Однако патриотический угар недолго кружил головы жителям столицы. Страсти поутихли, когда выяснилось, что блудница предназначалась в подарок однорукому префекту Корнелию Лонгу. В этом растянутом во времени, хорошо замаскированном обмене любезностями между нынешним императором и выступившим в защиту его прав на престол, известным гражданином было что-то подозрительное, намекающее на гнусное деяние, недавно потрясшее Рим.
В дарении подобного рода при учете известных обстоятельств ощущалась какая-то неуловимая насмешка нового цезаря над римским народом, пренебрежение чаяниями простых людей.

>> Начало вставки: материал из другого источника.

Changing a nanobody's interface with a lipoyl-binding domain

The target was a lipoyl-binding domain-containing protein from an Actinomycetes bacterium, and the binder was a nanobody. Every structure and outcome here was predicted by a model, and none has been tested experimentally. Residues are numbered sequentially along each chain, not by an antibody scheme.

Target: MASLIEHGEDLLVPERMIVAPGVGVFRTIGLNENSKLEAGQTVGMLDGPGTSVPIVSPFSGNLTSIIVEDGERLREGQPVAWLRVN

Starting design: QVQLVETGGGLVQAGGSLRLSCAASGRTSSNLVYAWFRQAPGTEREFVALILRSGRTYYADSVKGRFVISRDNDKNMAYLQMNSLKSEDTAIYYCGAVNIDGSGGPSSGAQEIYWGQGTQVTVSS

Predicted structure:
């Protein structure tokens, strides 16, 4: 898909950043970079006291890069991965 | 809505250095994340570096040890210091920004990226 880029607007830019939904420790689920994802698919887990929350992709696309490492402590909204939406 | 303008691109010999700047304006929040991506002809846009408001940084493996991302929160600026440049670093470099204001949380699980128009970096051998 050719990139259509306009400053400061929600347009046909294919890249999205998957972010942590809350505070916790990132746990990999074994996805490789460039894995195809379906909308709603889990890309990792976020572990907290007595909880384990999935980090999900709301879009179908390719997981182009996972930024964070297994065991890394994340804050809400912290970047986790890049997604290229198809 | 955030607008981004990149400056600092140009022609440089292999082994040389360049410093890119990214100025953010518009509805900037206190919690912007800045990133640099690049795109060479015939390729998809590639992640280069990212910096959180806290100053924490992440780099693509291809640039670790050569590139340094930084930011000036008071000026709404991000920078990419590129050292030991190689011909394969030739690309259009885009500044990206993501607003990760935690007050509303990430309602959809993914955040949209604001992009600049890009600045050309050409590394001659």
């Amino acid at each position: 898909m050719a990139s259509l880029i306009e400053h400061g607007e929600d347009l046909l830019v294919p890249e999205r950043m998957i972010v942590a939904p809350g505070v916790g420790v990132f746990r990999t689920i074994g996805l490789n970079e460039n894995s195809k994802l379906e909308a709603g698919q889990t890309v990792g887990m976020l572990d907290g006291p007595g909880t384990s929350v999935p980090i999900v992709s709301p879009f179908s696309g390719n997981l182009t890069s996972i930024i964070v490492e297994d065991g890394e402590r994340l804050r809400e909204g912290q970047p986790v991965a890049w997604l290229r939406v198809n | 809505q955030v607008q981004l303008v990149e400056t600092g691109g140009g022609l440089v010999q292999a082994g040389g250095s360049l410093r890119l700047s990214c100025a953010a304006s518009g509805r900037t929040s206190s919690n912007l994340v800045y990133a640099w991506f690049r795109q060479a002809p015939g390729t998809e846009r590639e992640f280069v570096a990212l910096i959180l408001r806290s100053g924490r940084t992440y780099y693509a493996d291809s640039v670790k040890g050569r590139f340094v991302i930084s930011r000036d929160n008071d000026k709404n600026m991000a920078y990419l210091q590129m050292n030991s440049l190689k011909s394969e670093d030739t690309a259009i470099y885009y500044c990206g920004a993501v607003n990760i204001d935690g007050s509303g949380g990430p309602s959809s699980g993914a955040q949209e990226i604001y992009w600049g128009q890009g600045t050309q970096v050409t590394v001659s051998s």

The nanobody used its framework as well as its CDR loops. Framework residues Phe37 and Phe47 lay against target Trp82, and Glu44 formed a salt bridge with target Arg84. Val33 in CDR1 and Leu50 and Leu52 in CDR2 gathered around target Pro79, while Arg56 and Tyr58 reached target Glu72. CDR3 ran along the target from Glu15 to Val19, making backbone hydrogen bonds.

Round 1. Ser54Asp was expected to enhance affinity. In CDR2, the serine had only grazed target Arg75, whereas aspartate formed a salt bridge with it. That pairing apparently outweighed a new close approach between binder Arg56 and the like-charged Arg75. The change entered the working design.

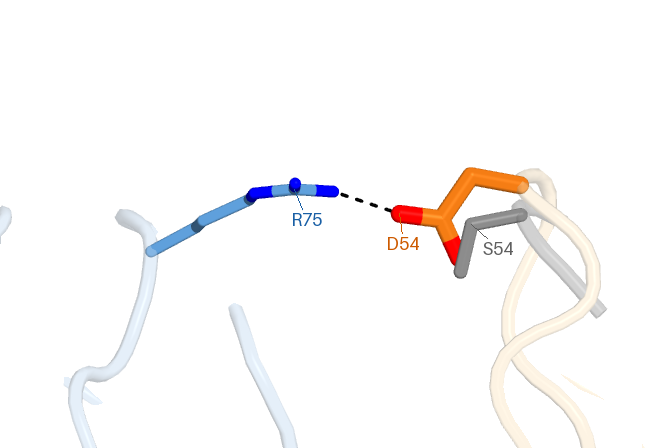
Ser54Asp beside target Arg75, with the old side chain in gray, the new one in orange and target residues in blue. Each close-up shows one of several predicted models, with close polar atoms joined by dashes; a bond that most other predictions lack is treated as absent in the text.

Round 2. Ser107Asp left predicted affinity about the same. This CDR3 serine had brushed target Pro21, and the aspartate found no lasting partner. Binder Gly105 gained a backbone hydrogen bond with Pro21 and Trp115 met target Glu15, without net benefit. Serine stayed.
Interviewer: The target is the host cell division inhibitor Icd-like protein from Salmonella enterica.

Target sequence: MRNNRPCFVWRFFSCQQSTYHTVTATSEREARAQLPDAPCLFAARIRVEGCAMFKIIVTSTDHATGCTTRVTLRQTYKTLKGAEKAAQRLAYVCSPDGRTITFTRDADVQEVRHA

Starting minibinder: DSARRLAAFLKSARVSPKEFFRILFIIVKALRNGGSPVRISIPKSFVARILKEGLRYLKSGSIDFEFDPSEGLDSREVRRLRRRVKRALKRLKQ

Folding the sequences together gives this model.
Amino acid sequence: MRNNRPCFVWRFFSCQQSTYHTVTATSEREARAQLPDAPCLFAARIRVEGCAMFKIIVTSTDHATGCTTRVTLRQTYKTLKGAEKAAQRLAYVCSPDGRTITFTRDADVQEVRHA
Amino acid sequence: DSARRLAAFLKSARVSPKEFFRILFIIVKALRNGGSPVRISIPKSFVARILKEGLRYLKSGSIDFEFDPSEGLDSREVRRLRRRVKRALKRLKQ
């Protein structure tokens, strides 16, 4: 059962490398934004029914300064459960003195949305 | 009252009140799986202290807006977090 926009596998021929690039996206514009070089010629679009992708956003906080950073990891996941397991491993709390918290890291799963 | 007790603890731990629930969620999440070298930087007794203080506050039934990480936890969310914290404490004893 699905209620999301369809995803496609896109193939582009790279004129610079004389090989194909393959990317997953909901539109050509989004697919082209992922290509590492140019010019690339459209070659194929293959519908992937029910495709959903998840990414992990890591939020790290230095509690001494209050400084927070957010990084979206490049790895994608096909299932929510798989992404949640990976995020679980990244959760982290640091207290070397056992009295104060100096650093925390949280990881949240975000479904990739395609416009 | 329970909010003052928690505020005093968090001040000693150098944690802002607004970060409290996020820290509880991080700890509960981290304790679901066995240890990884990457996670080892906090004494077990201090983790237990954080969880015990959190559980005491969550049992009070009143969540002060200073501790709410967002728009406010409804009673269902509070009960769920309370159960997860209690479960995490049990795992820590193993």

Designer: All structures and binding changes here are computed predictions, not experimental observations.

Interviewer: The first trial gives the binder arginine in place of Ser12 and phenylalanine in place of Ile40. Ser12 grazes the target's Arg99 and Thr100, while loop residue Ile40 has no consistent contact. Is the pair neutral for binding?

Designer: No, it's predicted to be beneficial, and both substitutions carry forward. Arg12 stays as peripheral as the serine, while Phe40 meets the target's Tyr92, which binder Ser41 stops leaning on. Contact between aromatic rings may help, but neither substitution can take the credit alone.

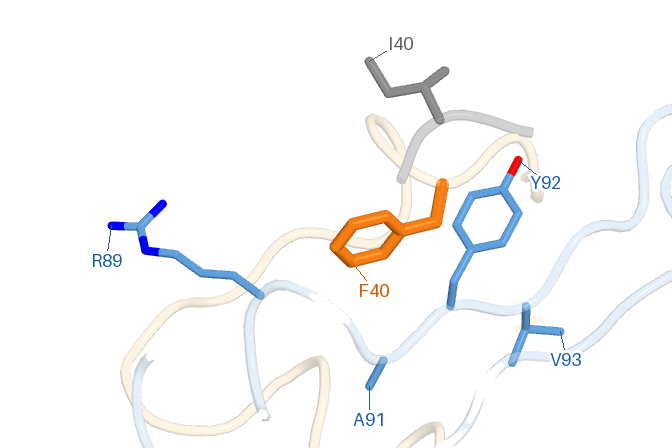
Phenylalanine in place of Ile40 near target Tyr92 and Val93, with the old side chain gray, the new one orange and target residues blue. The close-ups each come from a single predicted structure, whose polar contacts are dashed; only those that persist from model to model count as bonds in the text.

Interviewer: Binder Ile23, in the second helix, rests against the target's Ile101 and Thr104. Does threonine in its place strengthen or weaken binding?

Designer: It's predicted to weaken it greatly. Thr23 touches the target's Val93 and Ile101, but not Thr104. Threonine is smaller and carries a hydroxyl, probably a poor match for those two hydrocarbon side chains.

Получается, Лонг, этот однорукий пень, каждую ночь будет испытывать прикосновение белоснежных, доставляющее неслыханное удовольствие резцов, а остальные пусть скрипят зубами?! Негодование усилилось, когда по городу пробежала весть, что Лалага принадлежит к секте нечестивых назореев и, следовательно, ее кровожадность вовсе не дар, ниспосланный богами Рима, а коварная попытка приучить жителей к чуждому италийцам христианскому обряду. Ничего другого от христиан не ждали, все они казались подозрительными людьми. В Риме их откровенно недолюбливали за скрытность, за нежелание участвовать в церемониях поклонения божественным императорам. Принадлежность к секте многое объясняла — и неимоверную жестокость, и остроту зубов, и посягательство на дар Приапа.
Что касается префекта Лонга, согласившегося впустить в дом эту особу, улица сошлась на том, что каждый по — своему сходит с ума. Видно старик так увлекся красоткой, что забыл об осторожности, но это его личное дело. Обида у граждан, разочаровавшихся в божественной силе Лалаги, не проходила. Она тлела даже после того, как в конце января началась война на Данувии.
Шумиха с Лалагой очень подействовала на Корнелия Лонга. Вначале ему не давали покоя посетители. В несколько дней он обрел множество друзей, которых прежде никогда в глаза не видывал. Затем поток доброжелателей сменили толпы бездельников, осаждавших его дом и призывавших префекта не подпускать к родным пенатам иноземное чудовище. Скоро стало невыносимо появляться на улицах города, где каждый негодяй старался заглянуть в его носилки и поинтересоваться, как оно, когда блудница прикасается зубками?